◆ Assignment ◆
Return, from the data that follows, each line that holds the word "domain".

Information provided Block Start

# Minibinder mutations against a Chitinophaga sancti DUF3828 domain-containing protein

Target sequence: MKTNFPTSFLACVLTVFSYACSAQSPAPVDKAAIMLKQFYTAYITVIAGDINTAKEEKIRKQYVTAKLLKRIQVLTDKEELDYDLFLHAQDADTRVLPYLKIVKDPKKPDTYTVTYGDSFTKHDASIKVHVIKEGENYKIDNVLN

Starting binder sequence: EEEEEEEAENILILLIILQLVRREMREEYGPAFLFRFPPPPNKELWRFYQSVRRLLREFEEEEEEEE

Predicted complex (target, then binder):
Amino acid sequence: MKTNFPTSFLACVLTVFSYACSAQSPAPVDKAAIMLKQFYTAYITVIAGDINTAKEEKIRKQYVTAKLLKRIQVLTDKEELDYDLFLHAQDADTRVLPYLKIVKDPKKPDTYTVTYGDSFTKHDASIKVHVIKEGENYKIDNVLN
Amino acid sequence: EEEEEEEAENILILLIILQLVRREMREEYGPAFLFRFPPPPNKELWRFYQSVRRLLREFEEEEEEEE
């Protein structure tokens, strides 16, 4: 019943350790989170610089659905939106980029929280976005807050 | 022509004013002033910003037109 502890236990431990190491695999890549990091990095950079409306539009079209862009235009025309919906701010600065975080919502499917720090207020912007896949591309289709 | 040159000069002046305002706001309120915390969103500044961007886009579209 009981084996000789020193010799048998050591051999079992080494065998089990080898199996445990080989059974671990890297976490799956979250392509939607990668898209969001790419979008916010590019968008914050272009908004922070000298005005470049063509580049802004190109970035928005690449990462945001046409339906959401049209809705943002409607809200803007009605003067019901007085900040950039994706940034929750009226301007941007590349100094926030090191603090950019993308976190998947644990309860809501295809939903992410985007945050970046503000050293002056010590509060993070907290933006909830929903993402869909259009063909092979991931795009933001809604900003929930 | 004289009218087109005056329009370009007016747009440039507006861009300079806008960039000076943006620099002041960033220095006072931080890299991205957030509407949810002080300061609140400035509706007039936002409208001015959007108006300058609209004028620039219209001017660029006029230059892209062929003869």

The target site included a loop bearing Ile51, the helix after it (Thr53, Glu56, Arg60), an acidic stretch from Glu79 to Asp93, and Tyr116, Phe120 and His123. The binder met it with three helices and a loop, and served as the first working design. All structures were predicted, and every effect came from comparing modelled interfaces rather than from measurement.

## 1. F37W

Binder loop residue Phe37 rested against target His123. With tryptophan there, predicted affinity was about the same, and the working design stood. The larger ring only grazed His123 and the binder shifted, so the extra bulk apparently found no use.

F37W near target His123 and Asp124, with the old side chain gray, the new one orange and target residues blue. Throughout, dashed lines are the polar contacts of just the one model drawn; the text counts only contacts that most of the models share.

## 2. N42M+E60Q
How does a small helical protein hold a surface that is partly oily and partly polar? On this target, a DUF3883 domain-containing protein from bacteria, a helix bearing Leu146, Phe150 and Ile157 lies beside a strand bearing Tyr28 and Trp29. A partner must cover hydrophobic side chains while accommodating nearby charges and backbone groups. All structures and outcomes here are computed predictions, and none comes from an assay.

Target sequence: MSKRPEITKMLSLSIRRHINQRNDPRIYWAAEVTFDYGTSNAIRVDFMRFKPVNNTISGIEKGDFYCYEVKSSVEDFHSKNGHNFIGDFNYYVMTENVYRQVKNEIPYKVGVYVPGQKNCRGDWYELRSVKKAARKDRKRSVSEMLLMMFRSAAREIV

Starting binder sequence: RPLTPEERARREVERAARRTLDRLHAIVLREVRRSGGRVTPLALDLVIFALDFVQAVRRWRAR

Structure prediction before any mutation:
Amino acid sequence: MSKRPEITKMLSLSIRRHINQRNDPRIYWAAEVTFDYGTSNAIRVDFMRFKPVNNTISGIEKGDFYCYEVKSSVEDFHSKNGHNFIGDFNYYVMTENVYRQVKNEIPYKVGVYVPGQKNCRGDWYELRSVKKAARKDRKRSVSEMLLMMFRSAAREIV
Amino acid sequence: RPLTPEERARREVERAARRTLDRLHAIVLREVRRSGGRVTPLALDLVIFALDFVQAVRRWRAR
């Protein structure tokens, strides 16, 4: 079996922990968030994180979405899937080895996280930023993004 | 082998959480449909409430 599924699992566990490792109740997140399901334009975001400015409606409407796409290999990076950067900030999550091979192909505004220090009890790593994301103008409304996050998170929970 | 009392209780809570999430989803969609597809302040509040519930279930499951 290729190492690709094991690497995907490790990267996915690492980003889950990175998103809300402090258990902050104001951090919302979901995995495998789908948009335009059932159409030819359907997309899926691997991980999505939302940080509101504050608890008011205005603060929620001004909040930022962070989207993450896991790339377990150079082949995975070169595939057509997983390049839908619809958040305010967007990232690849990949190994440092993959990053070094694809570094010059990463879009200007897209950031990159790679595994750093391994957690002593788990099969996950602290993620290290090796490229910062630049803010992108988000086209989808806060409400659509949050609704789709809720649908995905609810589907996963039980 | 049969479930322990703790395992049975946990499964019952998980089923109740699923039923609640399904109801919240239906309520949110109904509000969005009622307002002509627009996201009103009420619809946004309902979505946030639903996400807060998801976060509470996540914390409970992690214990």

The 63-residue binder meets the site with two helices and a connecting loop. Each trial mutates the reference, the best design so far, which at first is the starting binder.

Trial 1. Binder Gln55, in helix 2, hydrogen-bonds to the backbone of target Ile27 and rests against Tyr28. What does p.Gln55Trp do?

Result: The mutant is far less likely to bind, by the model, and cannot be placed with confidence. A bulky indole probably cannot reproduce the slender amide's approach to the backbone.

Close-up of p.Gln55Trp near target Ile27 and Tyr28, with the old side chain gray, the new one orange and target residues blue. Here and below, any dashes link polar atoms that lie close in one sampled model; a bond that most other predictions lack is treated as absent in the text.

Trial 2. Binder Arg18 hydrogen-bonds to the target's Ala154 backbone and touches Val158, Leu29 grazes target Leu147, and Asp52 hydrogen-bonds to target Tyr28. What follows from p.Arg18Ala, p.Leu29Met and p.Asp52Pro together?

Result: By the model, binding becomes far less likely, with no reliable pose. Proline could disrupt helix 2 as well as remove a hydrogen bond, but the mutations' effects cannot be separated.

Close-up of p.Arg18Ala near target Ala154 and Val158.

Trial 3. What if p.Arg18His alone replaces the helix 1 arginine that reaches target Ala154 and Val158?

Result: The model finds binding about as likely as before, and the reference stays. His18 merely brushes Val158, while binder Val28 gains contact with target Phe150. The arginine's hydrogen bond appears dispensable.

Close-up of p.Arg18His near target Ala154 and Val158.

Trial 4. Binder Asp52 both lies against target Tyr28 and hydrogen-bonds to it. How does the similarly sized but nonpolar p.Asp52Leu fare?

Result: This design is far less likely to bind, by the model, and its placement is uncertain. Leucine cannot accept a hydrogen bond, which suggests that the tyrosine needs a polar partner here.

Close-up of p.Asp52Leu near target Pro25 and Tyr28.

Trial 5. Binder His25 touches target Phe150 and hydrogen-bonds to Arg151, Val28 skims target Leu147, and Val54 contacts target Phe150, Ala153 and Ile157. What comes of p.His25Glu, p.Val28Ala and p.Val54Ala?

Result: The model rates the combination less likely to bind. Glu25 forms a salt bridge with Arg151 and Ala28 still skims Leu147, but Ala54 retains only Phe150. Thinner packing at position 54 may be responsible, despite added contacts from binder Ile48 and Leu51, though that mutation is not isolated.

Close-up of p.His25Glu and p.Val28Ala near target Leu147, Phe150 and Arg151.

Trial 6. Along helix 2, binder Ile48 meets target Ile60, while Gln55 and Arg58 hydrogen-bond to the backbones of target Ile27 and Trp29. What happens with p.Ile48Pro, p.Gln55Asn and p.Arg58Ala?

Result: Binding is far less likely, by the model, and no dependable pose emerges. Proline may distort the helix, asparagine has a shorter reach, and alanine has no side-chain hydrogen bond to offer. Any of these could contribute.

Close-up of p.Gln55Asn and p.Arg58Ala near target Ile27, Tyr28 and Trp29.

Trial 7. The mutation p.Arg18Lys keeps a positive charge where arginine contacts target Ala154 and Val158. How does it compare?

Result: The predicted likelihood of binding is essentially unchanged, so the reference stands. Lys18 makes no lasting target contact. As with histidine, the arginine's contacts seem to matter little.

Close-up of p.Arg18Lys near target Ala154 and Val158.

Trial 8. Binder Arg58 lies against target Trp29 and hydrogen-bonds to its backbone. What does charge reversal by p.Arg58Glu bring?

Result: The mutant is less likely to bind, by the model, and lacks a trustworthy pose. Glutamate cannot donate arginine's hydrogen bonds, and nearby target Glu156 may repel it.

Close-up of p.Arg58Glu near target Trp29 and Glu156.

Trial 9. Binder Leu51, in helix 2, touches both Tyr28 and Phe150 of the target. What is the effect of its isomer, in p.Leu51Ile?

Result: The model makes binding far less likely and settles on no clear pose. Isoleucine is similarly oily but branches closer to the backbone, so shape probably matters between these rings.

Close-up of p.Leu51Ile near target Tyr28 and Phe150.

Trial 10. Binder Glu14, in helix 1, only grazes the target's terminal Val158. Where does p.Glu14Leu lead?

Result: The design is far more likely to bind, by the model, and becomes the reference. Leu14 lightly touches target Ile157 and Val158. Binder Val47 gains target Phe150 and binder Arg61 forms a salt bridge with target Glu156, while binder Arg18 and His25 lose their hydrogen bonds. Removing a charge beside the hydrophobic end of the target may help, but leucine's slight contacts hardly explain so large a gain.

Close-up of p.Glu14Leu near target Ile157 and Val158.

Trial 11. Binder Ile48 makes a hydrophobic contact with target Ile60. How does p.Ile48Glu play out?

Information provided Block End

◆ Response ◆
# Minibinder mutations against a Chitinophaga sancti DUF3828 domain-containing protein
How does a small helical protein hold a surface that is partly oily and partly polar? On this target, a DUF3883 domain-containing protein from bacteria, a helix bearing Leu146, Phe150 and Ile157 lies beside a strand bearing Tyr28 and Trp29. A partner must cover hydrophobic side chains while accommodating nearby charges and backbone groups. All structures and outcomes here are computed predictions, and none comes from an assay.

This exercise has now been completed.